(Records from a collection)
________________________________________
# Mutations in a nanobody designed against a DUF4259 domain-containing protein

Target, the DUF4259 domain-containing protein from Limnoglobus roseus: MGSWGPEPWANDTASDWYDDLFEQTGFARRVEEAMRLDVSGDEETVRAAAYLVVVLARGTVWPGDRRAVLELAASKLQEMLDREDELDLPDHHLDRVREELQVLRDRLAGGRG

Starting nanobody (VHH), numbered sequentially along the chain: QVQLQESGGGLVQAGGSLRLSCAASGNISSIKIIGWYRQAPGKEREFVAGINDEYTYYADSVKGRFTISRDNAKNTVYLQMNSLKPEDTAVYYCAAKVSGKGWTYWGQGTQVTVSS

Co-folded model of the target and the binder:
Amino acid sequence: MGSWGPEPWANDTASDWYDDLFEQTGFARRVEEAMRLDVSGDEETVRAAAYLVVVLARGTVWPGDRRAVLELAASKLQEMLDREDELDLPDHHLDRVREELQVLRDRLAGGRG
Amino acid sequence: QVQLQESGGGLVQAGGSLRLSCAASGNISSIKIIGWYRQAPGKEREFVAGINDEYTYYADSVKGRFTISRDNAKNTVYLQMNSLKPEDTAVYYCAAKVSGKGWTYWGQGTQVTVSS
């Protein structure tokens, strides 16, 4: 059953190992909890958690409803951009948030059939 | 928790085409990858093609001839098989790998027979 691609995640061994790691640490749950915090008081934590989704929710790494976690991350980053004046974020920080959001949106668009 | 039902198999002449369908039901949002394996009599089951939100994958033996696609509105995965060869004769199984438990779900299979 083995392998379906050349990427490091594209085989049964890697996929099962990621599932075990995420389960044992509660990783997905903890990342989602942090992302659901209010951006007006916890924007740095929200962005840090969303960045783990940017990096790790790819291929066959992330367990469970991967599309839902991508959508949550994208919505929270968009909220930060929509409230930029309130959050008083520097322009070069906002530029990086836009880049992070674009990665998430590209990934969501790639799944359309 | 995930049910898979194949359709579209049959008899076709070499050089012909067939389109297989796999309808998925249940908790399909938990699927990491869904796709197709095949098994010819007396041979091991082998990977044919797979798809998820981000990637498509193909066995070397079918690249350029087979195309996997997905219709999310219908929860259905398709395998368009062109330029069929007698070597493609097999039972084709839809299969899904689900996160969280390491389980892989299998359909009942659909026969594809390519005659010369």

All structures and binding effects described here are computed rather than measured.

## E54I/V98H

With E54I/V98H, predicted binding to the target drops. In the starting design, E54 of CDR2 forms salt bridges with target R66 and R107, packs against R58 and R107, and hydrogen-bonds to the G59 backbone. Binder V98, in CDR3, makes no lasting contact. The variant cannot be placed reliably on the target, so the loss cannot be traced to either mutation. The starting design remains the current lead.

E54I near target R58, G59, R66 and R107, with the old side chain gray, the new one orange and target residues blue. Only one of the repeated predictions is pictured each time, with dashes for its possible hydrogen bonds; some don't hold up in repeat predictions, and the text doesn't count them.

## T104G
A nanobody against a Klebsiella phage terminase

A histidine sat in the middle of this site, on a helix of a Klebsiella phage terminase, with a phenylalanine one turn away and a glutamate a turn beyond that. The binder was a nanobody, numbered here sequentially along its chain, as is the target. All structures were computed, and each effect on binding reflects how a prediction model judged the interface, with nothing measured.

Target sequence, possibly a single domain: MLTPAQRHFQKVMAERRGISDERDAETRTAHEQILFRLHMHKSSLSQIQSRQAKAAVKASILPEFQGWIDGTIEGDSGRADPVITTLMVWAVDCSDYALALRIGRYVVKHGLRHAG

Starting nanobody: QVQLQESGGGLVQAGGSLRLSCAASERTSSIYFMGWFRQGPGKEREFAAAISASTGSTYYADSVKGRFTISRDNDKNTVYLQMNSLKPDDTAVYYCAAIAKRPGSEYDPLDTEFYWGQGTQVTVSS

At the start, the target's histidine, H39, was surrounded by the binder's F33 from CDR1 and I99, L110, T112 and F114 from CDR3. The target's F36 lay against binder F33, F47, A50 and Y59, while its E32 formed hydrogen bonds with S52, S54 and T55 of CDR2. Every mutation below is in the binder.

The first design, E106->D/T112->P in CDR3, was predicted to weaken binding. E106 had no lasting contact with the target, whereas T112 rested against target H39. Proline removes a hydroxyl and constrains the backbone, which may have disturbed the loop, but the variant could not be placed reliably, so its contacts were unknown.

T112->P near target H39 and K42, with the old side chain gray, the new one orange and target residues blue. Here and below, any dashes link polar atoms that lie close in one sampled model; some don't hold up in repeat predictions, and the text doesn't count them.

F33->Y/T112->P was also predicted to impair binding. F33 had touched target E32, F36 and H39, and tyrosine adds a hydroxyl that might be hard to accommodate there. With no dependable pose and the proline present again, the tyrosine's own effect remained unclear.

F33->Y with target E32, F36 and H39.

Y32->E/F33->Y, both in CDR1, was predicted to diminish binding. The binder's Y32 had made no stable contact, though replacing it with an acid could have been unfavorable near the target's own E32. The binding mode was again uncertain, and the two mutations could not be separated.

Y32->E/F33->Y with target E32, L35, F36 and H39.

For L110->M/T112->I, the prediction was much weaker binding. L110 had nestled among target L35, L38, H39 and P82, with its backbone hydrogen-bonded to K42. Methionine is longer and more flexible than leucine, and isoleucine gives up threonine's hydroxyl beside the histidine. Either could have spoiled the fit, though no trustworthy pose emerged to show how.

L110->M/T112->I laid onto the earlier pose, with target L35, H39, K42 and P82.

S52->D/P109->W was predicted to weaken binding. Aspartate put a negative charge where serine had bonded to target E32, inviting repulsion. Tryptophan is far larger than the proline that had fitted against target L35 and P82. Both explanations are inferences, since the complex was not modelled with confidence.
________________________________________
_PROBLEM TO SOLVE_
The answer must be the line containing "L110->M/T112->I laid onto" and every line after it to the end of the records, repeated exactly.

_THE ANSWER_
L110->M/T112->I laid onto the earlier pose, with target L35, H39, K42 and P82.

S52->D/P109->W was predicted to weaken binding. Aspartate put a negative charge where serine had bonded to target E32, inviting repulsion. Tryptophan is far larger than the proline that had fitted against target L35 and P82. Both explanations are inferences, since the complex was not modelled with confidence.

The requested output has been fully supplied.